◆ **Task description**:
Answer with the exact lines of the following material from the one containing "Are F20→M, Y25→W, K28→A" through the one containing "F20→M and Y25→W", both end lines included.

※

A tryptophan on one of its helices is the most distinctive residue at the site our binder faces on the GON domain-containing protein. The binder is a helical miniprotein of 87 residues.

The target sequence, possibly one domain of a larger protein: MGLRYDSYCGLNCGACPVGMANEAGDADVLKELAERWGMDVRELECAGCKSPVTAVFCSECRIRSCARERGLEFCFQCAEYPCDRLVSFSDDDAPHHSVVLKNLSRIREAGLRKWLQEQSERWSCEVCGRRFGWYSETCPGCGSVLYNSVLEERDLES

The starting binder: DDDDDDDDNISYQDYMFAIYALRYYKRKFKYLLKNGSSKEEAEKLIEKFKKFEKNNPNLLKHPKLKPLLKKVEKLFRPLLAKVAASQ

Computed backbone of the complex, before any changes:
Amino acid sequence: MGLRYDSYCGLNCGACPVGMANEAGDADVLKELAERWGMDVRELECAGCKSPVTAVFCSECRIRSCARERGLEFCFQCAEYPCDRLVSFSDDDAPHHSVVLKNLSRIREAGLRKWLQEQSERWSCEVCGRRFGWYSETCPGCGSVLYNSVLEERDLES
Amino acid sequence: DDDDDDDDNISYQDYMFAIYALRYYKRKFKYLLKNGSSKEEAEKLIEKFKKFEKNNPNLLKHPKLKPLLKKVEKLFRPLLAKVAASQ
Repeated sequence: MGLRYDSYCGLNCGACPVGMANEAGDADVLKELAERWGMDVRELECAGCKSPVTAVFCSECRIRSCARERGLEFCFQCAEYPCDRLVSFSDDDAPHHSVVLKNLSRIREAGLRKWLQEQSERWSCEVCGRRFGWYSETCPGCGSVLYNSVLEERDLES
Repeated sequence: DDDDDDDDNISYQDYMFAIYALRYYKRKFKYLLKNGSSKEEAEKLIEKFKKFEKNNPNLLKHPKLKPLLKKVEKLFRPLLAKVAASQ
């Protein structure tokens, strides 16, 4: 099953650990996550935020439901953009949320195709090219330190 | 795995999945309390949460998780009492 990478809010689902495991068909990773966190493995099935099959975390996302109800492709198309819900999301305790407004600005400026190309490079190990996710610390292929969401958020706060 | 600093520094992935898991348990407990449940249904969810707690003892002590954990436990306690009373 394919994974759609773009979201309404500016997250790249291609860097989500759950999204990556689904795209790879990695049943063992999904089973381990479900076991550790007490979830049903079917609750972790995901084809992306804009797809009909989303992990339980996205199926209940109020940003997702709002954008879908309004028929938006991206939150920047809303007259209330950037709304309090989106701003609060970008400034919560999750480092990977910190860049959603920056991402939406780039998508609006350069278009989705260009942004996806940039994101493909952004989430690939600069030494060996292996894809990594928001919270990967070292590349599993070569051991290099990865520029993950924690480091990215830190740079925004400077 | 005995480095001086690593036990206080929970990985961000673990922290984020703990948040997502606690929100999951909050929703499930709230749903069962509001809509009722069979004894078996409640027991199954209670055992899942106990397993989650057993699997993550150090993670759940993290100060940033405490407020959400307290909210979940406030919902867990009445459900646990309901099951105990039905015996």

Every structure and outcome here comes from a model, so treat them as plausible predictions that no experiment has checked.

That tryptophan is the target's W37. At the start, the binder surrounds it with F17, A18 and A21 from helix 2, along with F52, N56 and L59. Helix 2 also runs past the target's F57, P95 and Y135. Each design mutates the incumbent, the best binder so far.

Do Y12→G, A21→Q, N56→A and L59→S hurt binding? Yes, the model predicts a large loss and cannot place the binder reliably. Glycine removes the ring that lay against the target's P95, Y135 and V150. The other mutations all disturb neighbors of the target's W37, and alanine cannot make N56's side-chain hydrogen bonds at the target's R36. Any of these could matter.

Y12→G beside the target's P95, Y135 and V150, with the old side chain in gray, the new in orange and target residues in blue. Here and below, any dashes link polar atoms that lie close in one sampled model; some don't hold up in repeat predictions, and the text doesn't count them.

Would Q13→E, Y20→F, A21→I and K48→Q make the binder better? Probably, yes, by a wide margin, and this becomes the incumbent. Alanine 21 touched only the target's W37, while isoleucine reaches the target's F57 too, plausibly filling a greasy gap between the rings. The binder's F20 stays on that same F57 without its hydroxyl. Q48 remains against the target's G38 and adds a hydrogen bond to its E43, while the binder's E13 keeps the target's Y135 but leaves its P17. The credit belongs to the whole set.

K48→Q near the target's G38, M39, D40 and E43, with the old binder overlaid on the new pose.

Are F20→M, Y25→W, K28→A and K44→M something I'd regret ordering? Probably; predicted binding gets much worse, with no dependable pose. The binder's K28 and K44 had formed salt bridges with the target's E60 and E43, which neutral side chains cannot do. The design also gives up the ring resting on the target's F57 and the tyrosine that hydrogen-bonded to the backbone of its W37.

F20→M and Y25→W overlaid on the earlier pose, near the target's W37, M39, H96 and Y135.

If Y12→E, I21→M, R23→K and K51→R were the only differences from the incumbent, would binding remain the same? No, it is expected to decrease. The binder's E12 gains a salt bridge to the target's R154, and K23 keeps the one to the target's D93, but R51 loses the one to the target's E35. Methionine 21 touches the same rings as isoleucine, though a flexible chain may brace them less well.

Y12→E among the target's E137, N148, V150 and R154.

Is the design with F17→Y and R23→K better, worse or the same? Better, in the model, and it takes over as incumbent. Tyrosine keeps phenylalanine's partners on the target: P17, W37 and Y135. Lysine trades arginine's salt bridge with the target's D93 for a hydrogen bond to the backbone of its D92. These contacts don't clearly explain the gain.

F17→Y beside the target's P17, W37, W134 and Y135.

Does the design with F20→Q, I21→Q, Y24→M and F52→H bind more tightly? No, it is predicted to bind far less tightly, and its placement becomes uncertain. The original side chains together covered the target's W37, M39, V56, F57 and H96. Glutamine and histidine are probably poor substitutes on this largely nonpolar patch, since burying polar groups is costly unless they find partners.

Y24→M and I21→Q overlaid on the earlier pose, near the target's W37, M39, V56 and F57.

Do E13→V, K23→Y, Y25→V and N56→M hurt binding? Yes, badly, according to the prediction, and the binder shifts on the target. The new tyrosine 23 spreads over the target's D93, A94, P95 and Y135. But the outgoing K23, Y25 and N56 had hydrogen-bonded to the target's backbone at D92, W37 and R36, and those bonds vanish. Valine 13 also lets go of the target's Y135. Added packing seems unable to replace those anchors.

※

◆ **Output for this task**:
Are F20→M, Y25→W, K28→A and K44→M something I'd regret ordering? Probably; predicted binding gets much worse, with no dependable pose. The binder's K28 and K44 had formed salt bridges with the target's E60 and E43, which neutral side chains cannot do. The design also gives up the ring resting on the target's F57 and the tyrosine that hydrogen-bonded to the backbone of its W37.

F20→M and Y25→W overlaid on the earlier pose, near the target's W37, M39, H96 and Y135.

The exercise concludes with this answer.